GIVEN ENTRIES
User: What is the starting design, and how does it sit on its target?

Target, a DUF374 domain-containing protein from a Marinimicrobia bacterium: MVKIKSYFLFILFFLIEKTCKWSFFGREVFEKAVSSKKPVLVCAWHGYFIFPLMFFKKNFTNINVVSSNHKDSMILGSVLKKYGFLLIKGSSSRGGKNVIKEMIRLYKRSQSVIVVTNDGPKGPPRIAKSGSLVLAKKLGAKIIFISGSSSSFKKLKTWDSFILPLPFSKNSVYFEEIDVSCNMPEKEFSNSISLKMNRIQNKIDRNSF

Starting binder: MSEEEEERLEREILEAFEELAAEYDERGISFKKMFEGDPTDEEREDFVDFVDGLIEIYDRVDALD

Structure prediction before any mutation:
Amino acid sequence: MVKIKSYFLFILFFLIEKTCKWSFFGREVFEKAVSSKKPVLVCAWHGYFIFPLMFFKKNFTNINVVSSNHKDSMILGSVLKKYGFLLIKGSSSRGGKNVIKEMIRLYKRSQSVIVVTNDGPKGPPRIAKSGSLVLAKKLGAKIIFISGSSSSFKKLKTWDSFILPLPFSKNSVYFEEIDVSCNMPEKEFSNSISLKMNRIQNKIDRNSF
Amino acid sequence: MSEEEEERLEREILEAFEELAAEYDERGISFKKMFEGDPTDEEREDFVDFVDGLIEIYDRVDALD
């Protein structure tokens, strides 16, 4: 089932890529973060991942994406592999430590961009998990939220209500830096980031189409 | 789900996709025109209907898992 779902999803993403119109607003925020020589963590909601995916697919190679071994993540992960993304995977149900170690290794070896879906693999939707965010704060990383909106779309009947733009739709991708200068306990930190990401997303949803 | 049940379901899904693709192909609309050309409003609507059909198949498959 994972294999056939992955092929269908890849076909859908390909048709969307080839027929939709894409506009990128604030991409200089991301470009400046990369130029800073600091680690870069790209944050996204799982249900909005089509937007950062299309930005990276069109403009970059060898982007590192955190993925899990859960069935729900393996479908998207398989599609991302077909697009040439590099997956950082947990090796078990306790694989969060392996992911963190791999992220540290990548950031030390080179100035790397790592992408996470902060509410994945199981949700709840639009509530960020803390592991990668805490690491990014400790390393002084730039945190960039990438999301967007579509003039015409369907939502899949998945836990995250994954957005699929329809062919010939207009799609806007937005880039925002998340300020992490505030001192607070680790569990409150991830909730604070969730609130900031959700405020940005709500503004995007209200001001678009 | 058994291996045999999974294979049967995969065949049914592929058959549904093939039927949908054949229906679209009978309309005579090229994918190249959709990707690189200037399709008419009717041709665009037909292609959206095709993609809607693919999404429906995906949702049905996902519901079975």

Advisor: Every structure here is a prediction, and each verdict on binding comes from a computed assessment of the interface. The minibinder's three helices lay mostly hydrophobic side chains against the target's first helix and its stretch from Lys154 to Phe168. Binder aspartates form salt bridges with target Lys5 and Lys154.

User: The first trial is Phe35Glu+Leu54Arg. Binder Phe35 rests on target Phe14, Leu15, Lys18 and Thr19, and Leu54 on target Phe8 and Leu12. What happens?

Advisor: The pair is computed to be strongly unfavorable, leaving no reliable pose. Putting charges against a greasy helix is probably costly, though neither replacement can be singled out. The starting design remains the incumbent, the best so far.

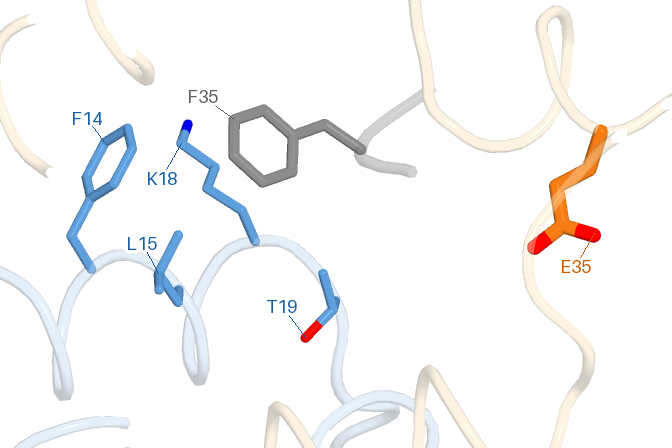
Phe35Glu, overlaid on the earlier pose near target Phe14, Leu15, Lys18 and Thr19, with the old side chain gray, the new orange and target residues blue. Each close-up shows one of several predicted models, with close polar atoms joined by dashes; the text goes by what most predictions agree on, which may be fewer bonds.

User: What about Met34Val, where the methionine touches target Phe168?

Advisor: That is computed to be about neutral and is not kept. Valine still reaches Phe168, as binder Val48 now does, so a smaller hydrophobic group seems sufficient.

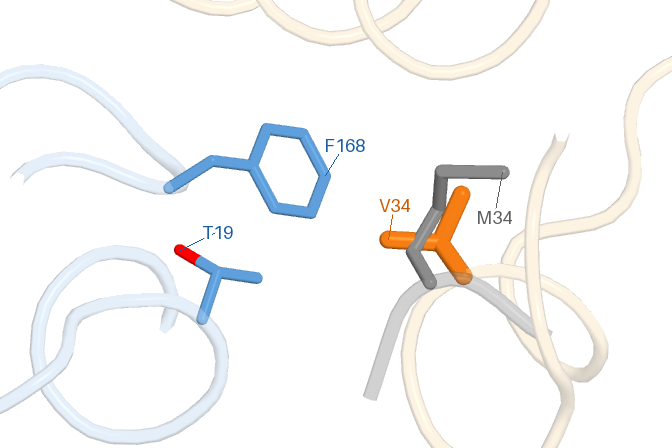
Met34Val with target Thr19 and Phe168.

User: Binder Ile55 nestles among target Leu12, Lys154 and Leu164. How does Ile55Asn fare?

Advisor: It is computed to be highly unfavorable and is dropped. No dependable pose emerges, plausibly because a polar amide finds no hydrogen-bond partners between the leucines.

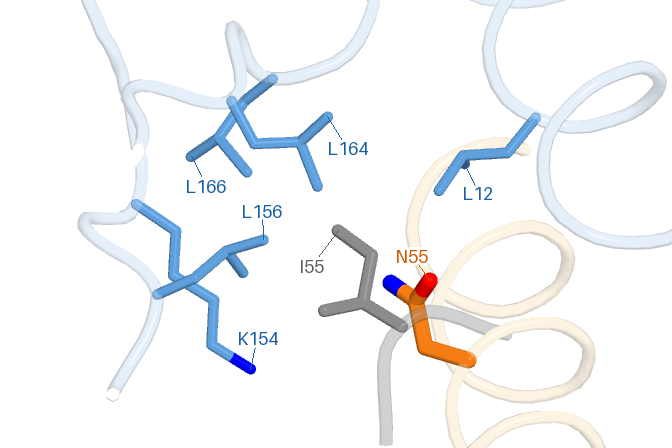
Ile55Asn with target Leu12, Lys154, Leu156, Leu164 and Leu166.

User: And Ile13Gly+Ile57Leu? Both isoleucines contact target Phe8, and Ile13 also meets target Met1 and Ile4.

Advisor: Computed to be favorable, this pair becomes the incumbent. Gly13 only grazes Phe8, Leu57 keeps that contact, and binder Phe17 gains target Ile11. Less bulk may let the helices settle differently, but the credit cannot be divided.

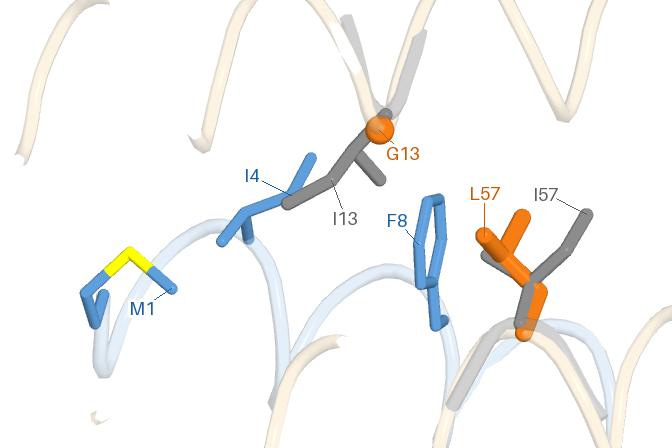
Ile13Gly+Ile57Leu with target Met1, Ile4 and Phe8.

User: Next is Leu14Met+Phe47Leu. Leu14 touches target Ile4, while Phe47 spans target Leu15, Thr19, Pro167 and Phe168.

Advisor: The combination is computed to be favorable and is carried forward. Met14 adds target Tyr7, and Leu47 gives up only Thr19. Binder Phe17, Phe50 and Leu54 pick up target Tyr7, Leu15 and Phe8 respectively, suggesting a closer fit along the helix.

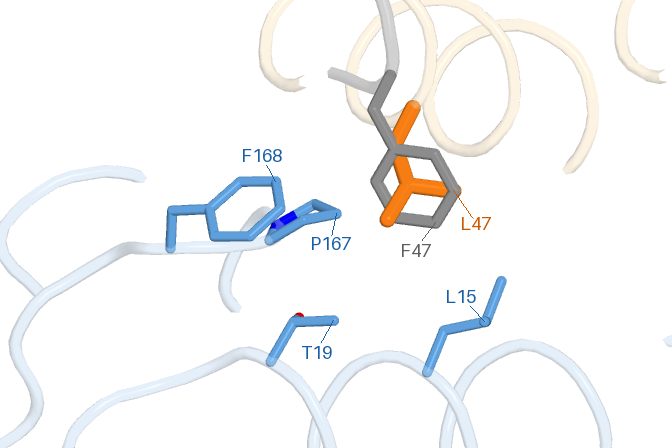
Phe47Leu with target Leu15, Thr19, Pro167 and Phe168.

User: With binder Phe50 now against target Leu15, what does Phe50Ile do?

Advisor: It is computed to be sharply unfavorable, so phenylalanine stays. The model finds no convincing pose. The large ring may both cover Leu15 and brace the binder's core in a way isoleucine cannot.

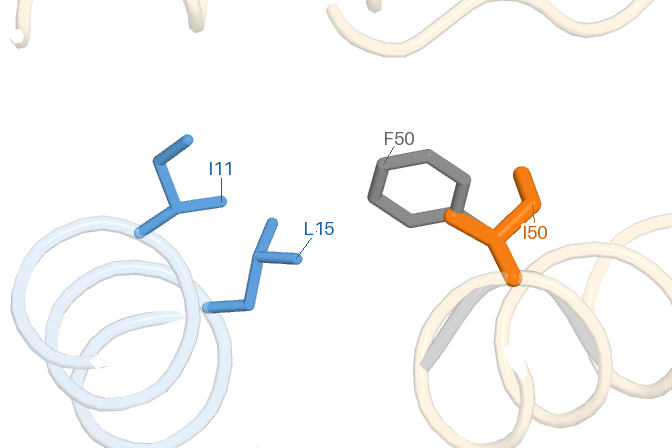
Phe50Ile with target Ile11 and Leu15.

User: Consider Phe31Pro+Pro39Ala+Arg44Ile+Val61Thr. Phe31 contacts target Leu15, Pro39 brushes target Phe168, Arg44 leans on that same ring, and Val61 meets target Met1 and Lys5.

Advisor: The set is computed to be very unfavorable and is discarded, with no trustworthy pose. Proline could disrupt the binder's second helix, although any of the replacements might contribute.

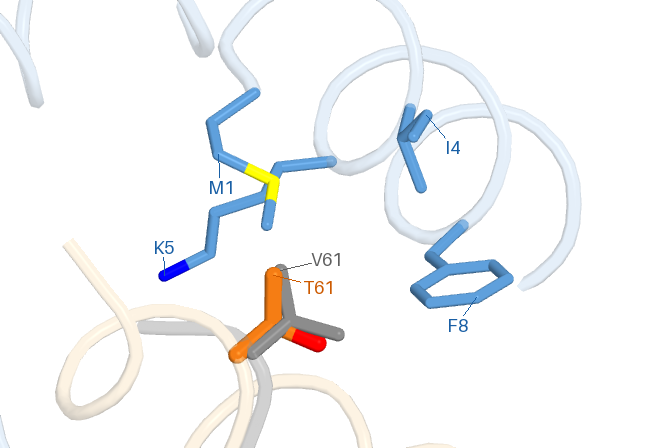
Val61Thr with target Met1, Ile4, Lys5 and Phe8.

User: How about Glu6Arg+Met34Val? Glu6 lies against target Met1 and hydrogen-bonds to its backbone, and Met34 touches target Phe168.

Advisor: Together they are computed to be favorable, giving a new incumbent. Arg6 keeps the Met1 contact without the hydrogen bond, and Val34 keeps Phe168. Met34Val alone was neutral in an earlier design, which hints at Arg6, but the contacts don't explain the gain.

WHAT IS NEEDED
Reproduce the listing in full and exactly, excluding any pictures it holds.

RESPONSE
User: What is the starting design, and how does it sit on its target?

Target, a DUF374 domain-containing protein from a Marinimicrobia bacterium: MVKIKSYFLFILFFLIEKTCKWSFFGREVFEKAVSSKKPVLVCAWHGYFIFPLMFFKKNFTNINVVSSNHKDSMILGSVLKKYGFLLIKGSSSRGGKNVIKEMIRLYKRSQSVIVVTNDGPKGPPRIAKSGSLVLAKKLGAKIIFISGSSSSFKKLKTWDSFILPLPFSKNSVYFEEIDVSCNMPEKEFSNSISLKMNRIQNKIDRNSF

Starting binder: MSEEEEERLEREILEAFEELAAEYDERGISFKKMFEGDPTDEEREDFVDFVDGLIEIYDRVDALD

Structure prediction before any mutation:
Amino acid sequence: MVKIKSYFLFILFFLIEKTCKWSFFGREVFEKAVSSKKPVLVCAWHGYFIFPLMFFKKNFTNINVVSSNHKDSMILGSVLKKYGFLLIKGSSSRGGKNVIKEMIRLYKRSQSVIVVTNDGPKGPPRIAKSGSLVLAKKLGAKIIFISGSSSSFKKLKTWDSFILPLPFSKNSVYFEEIDVSCNMPEKEFSNSISLKMNRIQNKIDRNSF
Amino acid sequence: MSEEEEERLEREILEAFEELAAEYDERGISFKKMFEGDPTDEEREDFVDFVDGLIEIYDRVDALD
């Protein structure tokens, strides 16, 4: 089932890529973060991942994406592999430590961009998990939220209500830096980031189409 | 789900996709025109209907898992 779902999803993403119109607003925020020589963590909601995916697919190679071994993540992960993304995977149900170690290794070896879906693999939707965010704060990383909106779309009947733009739709991708200068306990930190990401997303949803 | 049940379901899904693709192909609309050309409003609507059909198949498959 994972294999056939992955092929269908890849076909859908390909048709969307080839027929939709894409506009990128604030991409200089991301470009400046990369130029800073600091680690870069790209944050996204799982249900909005089509937007950062299309930005990276069109403009970059060898982007590192955190993925899990859960069935729900393996479908998207398989599609991302077909697009040439590099997956950082947990090796078990306790694989969060392996992911963190791999992220540290990548950031030390080179100035790397790592992408996470902060509410994945199981949700709840639009509530960020803390592991990668805490690491990014400790390393002084730039945190960039990438999301967007579509003039015409369907939502899949998945836990995250994954957005699929329809062919010939207009799609806007937005880039925002998340300020992490505030001192607070680790569990409150991830909730604070969730609130900031959700405020940005709500503004995007209200001001678009 | 058994291996045999999974294979049967995969065949049914592929058959549904093939039927949908054949229906679209009978309309005579090229994918190249959709990707690189200037399709008419009717041709665009037909292609959206095709993609809607693919999404429906995906949702049905996902519901079975």

Advisor: Every structure here is a prediction, and each verdict on binding comes from a computed assessment of the interface. The minibinder's three helices lay mostly hydrophobic side chains against the target's first helix and its stretch from Lys154 to Phe168. Binder aspartates form salt bridges with target Lys5 and Lys154.

User: The first trial is Phe35Glu+Leu54Arg. Binder Phe35 rests on target Phe14, Leu15, Lys18 and Thr19, and Leu54 on target Phe8 and Leu12. What happens?

Advisor: The pair is computed to be strongly unfavorable, leaving no reliable pose. Putting charges against a greasy helix is probably costly, though neither replacement can be singled out. The starting design remains the incumbent, the best so far.

Phe35Glu, overlaid on the earlier pose near target Phe14, Leu15, Lys18 and Thr19, with the old side chain gray, the new orange and target residues blue. Each close-up shows one of several predicted models, with close polar atoms joined by dashes; the text goes by what most predictions agree on, which may be fewer bonds.

User: What about Met34Val, where the methionine touches target Phe168?

Advisor: That is computed to be about neutral and is not kept. Valine still reaches Phe168, as binder Val48 now does, so a smaller hydrophobic group seems sufficient.

Met34Val with target Thr19 and Phe168.

User: Binder Ile55 nestles among target Leu12, Lys154 and Leu164. How does Ile55Asn fare?

Advisor: It is computed to be highly unfavorable and is dropped. No dependable pose emerges, plausibly because a polar amide finds no hydrogen-bond partners between the leucines.

Ile55Asn with target Leu12, Lys154, Leu156, Leu164 and Leu166.

User: And Ile13Gly+Ile57Leu? Both isoleucines contact target Phe8, and Ile13 also meets target Met1 and Ile4.

Advisor: Computed to be favorable, this pair becomes the incumbent. Gly13 only grazes Phe8, Leu57 keeps that contact, and binder Phe17 gains target Ile11. Less bulk may let the helices settle differently, but the credit cannot be divided.

Ile13Gly+Ile57Leu with target Met1, Ile4 and Phe8.

User: Next is Leu14Met+Phe47Leu. Leu14 touches target Ile4, while Phe47 spans target Leu15, Thr19, Pro167 and Phe168.

Advisor: The combination is computed to be favorable and is carried forward. Met14 adds target Tyr7, and Leu47 gives up only Thr19. Binder Phe17, Phe50 and Leu54 pick up target Tyr7, Leu15 and Phe8 respectively, suggesting a closer fit along the helix.

Phe47Leu with target Leu15, Thr19, Pro167 and Phe168.

User: With binder Phe50 now against target Leu15, what does Phe50Ile do?

Advisor: It is computed to be sharply unfavorable, so phenylalanine stays. The model finds no convincing pose. The large ring may both cover Leu15 and brace the binder's core in a way isoleucine cannot.

Phe50Ile with target Ile11 and Leu15.

User: Consider Phe31Pro+Pro39Ala+Arg44Ile+Val61Thr. Phe31 contacts target Leu15, Pro39 brushes target Phe168, Arg44 leans on that same ring, and Val61 meets target Met1 and Lys5.

Advisor: The set is computed to be very unfavorable and is discarded, with no trustworthy pose. Proline could disrupt the binder's second helix, although any of the replacements might contribute.

Val61Thr with target Met1, Ile4, Lys5 and Phe8.

User: How about Glu6Arg+Met34Val? Glu6 lies against target Met1 and hydrogen-bonds to its backbone, and Met34 touches target Phe168.

Advisor: Together they are computed to be favorable, giving a new incumbent. Arg6 keeps the Met1 contact without the hydrogen bond, and Val34 keeps Phe168. Met34Val alone was neutral in an earlier design, which hints at Arg6, but the contacts don't explain the gain.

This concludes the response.